Task to complete
Give back each line of the material that contains the word "AraC".
◆ ◆ ◆ ◆ ◆
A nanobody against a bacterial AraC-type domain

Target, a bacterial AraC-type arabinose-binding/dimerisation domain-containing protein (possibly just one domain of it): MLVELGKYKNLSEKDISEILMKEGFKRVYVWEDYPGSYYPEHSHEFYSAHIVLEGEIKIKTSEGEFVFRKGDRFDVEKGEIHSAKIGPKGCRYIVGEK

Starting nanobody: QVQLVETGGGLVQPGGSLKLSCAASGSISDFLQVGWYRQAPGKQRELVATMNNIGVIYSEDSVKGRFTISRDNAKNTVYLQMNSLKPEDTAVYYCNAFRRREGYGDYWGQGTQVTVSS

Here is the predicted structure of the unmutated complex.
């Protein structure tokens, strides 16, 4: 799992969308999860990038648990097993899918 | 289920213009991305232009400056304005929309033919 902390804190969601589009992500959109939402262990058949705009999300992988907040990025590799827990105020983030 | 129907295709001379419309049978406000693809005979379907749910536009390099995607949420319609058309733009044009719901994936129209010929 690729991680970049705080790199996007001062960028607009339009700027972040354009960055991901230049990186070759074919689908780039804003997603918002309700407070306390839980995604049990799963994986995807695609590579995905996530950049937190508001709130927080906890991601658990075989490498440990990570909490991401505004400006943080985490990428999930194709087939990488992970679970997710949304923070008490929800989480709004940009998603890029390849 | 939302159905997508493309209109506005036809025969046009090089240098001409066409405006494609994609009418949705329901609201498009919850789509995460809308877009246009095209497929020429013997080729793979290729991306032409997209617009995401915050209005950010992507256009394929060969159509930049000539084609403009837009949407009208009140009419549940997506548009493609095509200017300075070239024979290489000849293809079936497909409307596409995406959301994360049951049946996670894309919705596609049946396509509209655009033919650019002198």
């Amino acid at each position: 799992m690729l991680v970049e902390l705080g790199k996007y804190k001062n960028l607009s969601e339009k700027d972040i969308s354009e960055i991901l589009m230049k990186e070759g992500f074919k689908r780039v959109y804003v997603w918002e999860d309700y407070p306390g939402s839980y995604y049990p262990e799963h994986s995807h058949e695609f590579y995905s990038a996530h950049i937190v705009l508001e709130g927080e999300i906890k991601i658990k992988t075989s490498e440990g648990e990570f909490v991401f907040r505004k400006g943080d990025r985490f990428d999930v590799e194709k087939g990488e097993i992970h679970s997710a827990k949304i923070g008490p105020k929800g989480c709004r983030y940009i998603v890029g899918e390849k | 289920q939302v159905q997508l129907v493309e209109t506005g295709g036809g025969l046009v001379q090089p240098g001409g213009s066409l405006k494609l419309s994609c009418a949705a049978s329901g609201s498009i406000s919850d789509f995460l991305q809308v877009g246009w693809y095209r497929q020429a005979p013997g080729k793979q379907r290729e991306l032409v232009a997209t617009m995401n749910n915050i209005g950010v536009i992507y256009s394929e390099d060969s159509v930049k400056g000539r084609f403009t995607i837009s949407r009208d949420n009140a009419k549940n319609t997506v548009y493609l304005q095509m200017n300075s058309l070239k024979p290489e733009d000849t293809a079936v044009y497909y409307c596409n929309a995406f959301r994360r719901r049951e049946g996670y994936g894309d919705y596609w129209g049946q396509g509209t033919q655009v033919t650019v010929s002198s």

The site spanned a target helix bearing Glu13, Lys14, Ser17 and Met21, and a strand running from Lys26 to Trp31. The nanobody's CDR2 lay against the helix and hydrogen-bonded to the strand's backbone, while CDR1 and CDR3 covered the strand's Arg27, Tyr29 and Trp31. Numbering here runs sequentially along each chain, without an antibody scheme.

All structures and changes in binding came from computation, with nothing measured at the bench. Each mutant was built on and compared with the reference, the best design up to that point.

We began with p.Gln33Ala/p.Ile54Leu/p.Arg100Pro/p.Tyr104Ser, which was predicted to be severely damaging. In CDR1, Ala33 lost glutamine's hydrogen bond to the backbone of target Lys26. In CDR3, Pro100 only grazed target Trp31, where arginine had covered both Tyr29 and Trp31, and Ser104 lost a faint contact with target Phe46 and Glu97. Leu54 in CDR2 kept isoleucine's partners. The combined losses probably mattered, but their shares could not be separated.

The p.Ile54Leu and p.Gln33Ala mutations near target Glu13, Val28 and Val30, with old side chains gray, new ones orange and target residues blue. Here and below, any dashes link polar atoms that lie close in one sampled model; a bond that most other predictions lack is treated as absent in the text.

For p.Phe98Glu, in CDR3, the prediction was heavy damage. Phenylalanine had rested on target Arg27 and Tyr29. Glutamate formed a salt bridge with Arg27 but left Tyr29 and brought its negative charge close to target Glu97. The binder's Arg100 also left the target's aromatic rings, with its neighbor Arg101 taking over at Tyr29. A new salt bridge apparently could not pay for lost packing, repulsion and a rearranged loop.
◆ ◆ ◆ ◆ ◆
Reply
A nanobody against a bacterial AraC-type domain
Target, a bacterial AraC-type arabinose-binding/dimerisation domain-containing protein (possibly just one domain of it): MLVELGKYKNLSEKDISEILMKEGFKRVYVWEDYPGSYYPEHSHEFYSAHIVLEGEIKIKTSEGEFVFRKGDRFDVEKGEIHSAKIGPKGCRYIVGEK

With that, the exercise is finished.